Web scraping with PHP can be a smooth process if done properly using the right libraries and techniques, for which we discussed the best 10 PHP web scraping libraries to use in 2024. As a recap, they're:

  1. ZenRows.
  2. Simple HTML DOM.
  3. cURL.
  4. Goutte.
  5. Guzzle.
  6. Panther.
  7. DiDOM.
  8. PHP-Webdriver.
  9. HTTPful.
  10. hQuery.

A common challenge PHP web scrapers face is the difficulty of crawling web pages without triggering anti-bots. This can cause a lot of headaches and stress. As commented earlier, libraries like ZenRows solve this problem by handling all anti-bot bypass for you. Best part? You can get started for free with 1,000 API credits, and no credit card is required.

Frequent Questions

What Is a Good Scraping Library for PHP?

A good scraping library for PHP is a fast and efficient library that's easy to use, supports the use of proxies, can scrape dynamic content and has great documentation. In addition, compatibility, maintenance, security and support are features to look out for. Some popular options for web scraping in PHP include Goutte, ZenRows, Panther and Simple HTML DOM.
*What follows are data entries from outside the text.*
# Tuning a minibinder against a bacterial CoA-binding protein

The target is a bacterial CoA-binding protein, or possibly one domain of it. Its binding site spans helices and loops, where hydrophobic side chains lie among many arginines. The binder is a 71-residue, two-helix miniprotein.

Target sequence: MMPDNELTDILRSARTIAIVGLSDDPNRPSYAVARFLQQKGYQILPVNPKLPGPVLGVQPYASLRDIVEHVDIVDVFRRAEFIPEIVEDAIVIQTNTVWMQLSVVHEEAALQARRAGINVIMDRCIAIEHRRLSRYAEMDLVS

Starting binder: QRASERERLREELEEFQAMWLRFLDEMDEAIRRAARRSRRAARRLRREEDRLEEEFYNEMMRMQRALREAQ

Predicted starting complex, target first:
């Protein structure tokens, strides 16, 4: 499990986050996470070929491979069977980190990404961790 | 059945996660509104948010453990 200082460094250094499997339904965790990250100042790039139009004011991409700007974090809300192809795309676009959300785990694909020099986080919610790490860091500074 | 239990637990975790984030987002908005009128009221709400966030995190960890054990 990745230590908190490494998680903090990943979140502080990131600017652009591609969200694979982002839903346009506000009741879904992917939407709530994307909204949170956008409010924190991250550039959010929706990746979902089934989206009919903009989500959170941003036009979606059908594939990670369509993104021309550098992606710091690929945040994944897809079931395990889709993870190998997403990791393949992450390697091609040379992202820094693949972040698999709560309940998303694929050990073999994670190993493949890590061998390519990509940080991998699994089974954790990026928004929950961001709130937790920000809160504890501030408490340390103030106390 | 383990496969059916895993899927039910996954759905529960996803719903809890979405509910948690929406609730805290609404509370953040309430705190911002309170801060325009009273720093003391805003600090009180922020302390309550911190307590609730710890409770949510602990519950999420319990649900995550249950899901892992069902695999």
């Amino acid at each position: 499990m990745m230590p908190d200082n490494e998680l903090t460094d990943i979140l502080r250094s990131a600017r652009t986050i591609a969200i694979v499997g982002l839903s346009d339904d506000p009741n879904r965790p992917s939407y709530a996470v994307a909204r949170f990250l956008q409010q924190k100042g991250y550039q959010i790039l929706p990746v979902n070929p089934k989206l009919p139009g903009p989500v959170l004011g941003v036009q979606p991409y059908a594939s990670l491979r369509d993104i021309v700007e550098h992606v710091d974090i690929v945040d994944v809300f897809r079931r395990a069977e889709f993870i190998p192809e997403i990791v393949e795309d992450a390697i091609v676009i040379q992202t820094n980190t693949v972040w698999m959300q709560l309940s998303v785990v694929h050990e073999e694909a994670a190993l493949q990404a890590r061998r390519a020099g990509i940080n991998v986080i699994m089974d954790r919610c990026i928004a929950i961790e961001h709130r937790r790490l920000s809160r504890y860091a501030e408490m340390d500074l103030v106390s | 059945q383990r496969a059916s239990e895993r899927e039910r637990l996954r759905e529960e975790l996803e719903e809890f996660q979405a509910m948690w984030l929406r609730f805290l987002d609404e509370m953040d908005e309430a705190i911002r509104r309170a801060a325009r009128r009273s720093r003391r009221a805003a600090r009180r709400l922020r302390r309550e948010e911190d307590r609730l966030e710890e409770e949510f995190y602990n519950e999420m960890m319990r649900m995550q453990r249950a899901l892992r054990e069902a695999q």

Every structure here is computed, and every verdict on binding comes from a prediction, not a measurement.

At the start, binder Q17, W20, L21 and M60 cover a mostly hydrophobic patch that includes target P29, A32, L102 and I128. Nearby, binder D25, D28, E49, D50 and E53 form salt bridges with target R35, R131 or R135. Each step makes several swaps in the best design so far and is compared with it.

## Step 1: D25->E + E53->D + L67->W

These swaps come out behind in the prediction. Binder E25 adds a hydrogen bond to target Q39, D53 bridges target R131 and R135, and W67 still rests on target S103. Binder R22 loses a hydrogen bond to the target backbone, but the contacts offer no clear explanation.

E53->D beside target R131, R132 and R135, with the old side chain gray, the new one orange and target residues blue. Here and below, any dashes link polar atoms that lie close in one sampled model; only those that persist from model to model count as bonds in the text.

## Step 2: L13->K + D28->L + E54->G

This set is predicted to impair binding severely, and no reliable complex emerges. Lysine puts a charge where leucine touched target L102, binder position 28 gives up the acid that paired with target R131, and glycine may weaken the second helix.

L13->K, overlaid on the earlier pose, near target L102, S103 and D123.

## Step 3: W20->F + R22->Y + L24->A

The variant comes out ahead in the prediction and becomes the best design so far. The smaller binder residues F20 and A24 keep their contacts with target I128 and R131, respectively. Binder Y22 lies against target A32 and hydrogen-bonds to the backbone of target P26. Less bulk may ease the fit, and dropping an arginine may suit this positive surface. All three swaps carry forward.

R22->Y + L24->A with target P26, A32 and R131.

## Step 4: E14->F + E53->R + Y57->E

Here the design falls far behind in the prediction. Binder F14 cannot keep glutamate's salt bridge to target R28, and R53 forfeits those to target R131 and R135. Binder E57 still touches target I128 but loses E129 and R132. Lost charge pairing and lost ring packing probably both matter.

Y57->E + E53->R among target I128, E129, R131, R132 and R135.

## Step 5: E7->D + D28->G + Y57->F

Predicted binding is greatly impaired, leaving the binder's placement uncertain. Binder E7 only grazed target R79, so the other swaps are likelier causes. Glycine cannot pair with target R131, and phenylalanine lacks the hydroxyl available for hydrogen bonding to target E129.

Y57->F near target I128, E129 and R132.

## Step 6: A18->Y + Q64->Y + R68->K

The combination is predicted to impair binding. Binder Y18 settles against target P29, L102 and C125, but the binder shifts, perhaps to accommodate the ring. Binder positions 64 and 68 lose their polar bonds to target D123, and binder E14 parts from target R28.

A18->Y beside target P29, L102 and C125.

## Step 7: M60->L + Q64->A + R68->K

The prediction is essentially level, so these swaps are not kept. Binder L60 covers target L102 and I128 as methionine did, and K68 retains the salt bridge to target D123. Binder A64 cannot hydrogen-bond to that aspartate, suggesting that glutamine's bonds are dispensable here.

What Is the Best PHP Web Scraping Library?

ZenRows is the best PHP web scraping library to avoid getting blocked. This is due to its ability to handle all anti-bot bypasses for you, from rotating proxies and headless browsers to CAPTCHAs. ZenRows also has ready-to-use scrapers for popular websites like Instagram, Youtube and Zillow.

What Is the Most Popular PHP Library for Web Scraping?

The most popular PHP library for web scraping is Simple HTML DOM. It's an efficient library for parsing HTML. Also, it provides different methods to create DOM objects, find elements and traverse the DOM tree, plus it supports custom parsing behaviors.